EXERCISE —
Look below for the line containing "Introduced into the" and the line containing "## 3. R2G/E58L", then set down both and every line between them exactly, without pictures.

---------- INFORMATION

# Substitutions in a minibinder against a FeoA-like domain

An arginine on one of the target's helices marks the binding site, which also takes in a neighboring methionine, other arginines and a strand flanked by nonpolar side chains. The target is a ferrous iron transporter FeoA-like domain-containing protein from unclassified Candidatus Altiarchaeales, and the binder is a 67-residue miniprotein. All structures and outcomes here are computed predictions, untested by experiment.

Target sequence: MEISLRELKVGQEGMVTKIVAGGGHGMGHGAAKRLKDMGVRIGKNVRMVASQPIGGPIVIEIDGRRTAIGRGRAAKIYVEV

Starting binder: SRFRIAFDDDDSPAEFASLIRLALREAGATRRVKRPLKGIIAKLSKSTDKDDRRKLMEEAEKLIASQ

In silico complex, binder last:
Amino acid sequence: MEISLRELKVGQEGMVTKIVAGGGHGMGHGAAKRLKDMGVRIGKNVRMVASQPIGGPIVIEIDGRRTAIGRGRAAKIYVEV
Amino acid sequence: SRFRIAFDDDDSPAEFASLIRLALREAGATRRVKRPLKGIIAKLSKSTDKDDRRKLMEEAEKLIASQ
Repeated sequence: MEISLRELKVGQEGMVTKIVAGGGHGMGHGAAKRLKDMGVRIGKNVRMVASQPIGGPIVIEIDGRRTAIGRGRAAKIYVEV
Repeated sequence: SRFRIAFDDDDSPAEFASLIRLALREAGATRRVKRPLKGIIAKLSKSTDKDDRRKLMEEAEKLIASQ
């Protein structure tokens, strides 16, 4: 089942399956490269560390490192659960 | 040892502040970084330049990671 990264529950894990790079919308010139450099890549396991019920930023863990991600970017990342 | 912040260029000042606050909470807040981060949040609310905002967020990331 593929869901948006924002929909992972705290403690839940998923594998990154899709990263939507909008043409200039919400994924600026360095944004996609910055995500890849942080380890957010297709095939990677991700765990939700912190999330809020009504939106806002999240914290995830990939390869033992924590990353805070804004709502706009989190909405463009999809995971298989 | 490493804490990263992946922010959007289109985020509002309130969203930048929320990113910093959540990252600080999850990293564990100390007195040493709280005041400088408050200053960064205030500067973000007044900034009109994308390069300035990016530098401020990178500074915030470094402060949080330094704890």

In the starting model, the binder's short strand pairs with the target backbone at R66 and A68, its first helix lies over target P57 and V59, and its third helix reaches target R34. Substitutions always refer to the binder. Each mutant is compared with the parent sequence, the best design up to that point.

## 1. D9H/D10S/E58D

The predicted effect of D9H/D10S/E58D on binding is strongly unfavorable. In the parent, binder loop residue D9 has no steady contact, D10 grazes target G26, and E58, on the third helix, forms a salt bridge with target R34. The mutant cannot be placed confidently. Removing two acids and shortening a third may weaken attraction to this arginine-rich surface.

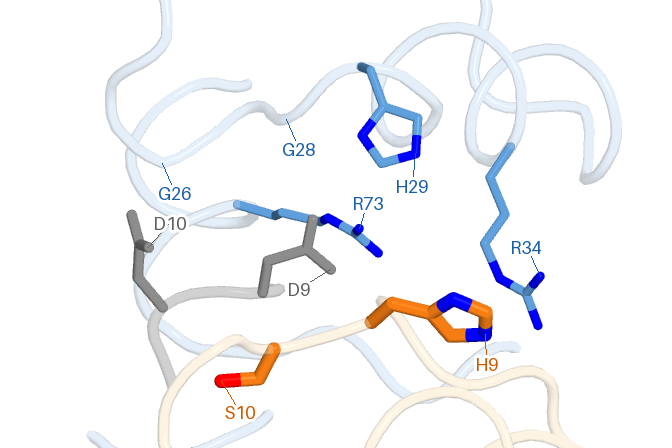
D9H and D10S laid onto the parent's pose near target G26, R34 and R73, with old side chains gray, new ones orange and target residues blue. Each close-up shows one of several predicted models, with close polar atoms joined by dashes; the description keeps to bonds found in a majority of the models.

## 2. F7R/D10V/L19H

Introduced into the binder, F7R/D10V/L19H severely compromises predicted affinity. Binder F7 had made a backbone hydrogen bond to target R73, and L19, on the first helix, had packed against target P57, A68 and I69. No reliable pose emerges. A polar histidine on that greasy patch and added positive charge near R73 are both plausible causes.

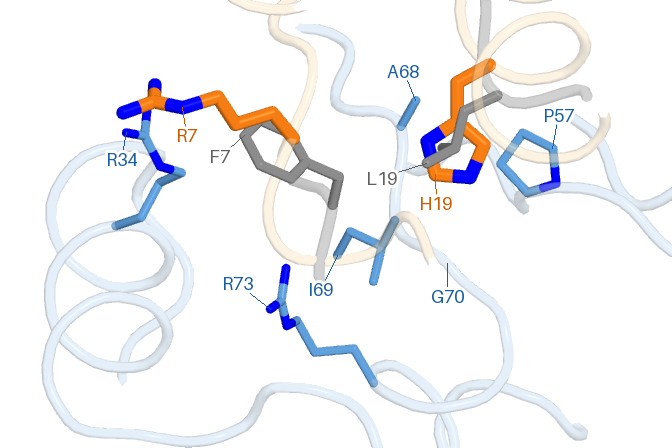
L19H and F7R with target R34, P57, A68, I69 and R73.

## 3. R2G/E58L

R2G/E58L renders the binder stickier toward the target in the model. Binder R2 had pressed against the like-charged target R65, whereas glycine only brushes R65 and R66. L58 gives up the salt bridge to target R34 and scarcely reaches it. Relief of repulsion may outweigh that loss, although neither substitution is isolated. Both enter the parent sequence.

--------------------

PROBLEM SOLUTION —
Introduced into the binder, F7R/D10V/L19H severely compromises predicted affinity. Binder F7 had made a backbone hydrogen bond to target R73, and L19, on the first helix, had packed against target P57, A68 and I69. No reliable pose emerges. A polar histidine on that greasy patch and added positive charge near R73 are both plausible causes.

L19H and F7R with target R34, P57, A68, I69 and R73.

## 3. R2G/E58L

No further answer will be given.